Boris Johnson's international gaffes
Boris Johnson was appointed Foreign Secretary on Wednesday, forming part of Theresa May's new Cabinet.
His promotion to the front bench raised eyebrows, given how many high-profile gaffes and controversies he has caused on the international stage.
Below are his most infamous incidents.
May 2016: Spectator magazine competition
Boris Johnson won £1,000 in a competition for a limerick he composed and sent to the Spectator magazine.
In the piece, he described the Turkish president Mr Erdogan having sex with a goat and calling him a "wan*erer", to rhyme with the Turkish capital, Ankara.
April 2016: Described Obama as 'part-Kenyan'
Earlier this year, Mr Johnson described Mr Obama as a "part-Kenyan" who harboured an "ancestral dislike" of Britain, after the president came out in favour of the Remain campaign.
He was widely criticised at the time, but on Wednesday, Labour MP Chuka Umunna - whose father is Nigerian - said Mr Johnson's first meeting with Obama "will be interesting", suggesting it starts "with the word 'sorry'".
November 2015: Officials call off visit to Palestine
Local officials were forced to cancel a visit to Palestine on safety grounds, after Boris Johnson told an audience in Tel Aviv that a boycott of Israeli goods was "completely crazy" and supported by "corduroy, jacketed, snaggletoothed, lefty academics in the UK".
Palestinian officials said his comments risked creating protests if he visited the West Bank, and accused him of adopting a "misinformed and disrespectful" pro-Israeli stance.
Mr Johnson said his comments were "whipped up" on social media.
October 2015: Tackled a 10-year-old boy
Boris Johnson, then London Mayor, visited Tokyo in 2015, and made a light-hearted gaffe when he was filmed taking down a Japanese schoolboy during a game of street rugby.
The boy, Toki Sekiguchi, said afterwards: "I felt a little bit of pain but it's OK."
2008: Derogatory comments
Eight years ago, Boris Johnson, as MP for Henley, was forced to apologise after saying the Queen was greeted in Commonwealth countries by "flag-waving piccaninnies" - a derogatory term for black children.

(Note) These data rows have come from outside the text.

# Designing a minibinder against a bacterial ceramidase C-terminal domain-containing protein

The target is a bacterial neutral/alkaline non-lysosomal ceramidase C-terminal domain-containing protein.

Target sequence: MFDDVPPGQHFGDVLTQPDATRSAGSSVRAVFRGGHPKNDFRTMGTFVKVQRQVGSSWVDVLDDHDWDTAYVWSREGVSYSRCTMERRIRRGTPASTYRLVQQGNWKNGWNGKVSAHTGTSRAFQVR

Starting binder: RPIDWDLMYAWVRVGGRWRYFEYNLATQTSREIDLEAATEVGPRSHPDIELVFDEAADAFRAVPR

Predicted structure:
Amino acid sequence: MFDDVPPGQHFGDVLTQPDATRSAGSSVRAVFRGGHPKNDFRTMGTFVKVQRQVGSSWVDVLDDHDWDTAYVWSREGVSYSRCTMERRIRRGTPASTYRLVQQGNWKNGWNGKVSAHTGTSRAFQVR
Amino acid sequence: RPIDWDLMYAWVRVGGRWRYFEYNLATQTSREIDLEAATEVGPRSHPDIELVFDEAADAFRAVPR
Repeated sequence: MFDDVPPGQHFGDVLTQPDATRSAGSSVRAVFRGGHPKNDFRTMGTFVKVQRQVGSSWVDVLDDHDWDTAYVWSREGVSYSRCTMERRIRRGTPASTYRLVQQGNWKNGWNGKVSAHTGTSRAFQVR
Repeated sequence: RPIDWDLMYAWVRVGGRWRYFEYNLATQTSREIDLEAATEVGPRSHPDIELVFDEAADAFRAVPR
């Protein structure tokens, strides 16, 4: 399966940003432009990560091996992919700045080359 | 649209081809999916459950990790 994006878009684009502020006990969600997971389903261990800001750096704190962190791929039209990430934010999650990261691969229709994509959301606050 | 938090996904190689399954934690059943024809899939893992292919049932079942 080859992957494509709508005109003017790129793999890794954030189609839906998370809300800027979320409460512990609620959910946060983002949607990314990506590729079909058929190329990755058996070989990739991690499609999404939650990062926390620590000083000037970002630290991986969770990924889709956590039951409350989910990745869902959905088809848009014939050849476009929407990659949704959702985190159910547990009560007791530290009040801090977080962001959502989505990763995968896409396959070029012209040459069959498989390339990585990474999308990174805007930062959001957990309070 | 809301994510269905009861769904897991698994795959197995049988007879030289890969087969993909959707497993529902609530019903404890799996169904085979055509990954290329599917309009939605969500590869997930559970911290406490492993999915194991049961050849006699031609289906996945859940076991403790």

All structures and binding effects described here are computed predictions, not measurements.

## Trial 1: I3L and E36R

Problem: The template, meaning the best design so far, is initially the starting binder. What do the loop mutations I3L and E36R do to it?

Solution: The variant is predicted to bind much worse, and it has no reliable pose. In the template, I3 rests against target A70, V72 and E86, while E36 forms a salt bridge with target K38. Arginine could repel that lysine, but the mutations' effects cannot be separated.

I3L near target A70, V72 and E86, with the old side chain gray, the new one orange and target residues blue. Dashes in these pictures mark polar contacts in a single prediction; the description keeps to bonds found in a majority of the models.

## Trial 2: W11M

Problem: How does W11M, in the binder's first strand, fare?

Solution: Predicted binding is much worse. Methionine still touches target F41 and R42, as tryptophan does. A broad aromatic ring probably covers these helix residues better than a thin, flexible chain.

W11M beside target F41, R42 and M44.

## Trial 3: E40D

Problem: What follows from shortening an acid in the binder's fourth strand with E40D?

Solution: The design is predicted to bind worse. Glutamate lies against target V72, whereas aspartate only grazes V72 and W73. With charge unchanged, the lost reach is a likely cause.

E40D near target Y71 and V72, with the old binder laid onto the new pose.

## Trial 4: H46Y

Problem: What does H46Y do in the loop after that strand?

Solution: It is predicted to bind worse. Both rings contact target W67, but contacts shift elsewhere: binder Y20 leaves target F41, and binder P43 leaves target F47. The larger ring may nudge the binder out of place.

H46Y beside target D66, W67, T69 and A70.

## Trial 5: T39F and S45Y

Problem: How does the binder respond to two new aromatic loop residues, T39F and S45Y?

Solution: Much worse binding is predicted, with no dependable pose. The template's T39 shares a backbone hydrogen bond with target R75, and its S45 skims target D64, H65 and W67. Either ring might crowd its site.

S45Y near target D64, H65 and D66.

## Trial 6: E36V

In the same column, he described then Prime Minister Tony Blair being greeted by "tribal warriors who will all break out in watermelon smiles" on an upcoming visit to the Congo.
2008: Offended Chinese officials ahead of the Beijing Olympics
On a visit to China earlier that year, Boris Johnson offended officials by saying table tennis wasn't invented by the Chinese - but had in fact been developed from a Victorian English game called "whiff whaff".

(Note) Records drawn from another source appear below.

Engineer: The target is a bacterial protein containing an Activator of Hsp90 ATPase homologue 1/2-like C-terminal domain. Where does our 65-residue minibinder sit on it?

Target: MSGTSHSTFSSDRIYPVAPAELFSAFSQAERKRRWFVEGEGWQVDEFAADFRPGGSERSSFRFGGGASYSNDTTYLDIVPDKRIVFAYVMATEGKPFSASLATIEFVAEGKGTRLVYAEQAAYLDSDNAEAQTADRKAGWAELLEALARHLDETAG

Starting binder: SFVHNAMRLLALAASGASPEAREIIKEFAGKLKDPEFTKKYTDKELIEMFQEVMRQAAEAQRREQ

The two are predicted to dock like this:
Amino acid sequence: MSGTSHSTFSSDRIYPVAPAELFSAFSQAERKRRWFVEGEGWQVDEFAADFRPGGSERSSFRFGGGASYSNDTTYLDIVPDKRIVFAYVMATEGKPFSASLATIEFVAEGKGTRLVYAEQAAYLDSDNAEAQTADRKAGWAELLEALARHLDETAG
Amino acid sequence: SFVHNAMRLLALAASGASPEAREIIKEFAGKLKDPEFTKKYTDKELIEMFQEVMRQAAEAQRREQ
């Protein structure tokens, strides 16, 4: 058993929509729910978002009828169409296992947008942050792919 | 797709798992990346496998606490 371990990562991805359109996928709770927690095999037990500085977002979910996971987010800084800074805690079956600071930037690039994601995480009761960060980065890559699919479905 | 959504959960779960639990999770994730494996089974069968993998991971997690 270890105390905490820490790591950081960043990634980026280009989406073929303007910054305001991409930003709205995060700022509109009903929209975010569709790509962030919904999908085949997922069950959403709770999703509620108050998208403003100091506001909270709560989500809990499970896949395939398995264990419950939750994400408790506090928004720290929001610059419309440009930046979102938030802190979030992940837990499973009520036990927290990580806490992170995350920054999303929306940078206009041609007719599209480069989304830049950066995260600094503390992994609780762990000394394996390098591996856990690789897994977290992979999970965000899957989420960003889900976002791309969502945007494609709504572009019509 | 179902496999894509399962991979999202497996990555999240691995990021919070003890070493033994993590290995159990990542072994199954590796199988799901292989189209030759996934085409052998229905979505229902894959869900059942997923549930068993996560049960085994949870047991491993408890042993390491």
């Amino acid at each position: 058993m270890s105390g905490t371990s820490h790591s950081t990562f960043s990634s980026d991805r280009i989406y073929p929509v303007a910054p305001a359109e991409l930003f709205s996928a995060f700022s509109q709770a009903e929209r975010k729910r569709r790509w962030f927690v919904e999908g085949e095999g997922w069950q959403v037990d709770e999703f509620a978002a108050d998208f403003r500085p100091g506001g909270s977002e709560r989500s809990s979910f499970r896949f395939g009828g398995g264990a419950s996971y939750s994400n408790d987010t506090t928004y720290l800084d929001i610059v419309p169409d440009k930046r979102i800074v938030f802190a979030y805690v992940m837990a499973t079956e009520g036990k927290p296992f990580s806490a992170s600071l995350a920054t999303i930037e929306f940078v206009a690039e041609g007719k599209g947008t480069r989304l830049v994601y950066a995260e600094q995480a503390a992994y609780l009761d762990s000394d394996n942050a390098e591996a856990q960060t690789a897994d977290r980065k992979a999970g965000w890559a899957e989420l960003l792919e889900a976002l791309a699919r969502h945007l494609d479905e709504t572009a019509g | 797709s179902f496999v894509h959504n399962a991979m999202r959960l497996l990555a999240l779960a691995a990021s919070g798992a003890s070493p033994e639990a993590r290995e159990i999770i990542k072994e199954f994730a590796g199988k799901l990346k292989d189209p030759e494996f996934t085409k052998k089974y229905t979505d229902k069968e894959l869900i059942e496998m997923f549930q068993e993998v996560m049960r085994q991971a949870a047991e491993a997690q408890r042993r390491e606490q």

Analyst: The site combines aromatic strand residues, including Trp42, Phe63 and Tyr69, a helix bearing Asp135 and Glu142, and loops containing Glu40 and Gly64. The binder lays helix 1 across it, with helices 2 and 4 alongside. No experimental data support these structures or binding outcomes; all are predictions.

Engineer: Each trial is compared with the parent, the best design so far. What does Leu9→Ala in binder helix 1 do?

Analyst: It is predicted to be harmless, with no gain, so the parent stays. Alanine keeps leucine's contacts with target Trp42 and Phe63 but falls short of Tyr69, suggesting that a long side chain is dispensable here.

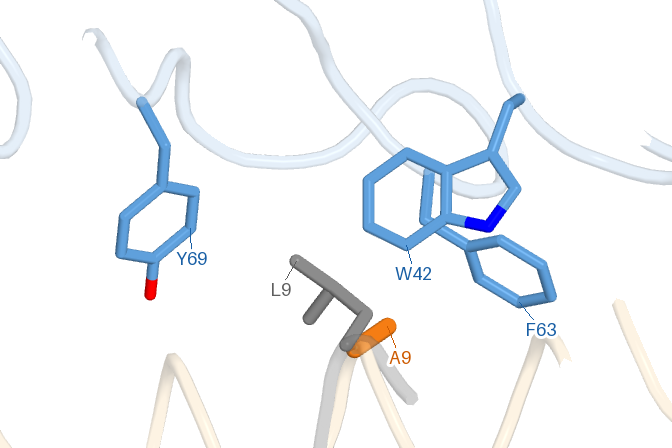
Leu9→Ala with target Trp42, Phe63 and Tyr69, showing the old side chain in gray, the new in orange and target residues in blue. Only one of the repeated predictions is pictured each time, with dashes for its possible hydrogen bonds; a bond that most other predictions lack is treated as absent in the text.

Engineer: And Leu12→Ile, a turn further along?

November 2007: Described Hillary Clinton as a "sadistic nurse"
In a column for the Daily Telegraph, Mr Johnson described Hillary Clinton - the Democratic candidate to replace Mr Obama, as having "a steely blue stare, like a sadistic nurse in a mental hospital".
The piece described Mrs Clinton as the best candidate to replace George W Bush in the 2008 presidential election, but he also described Obama as "plainly brilliant".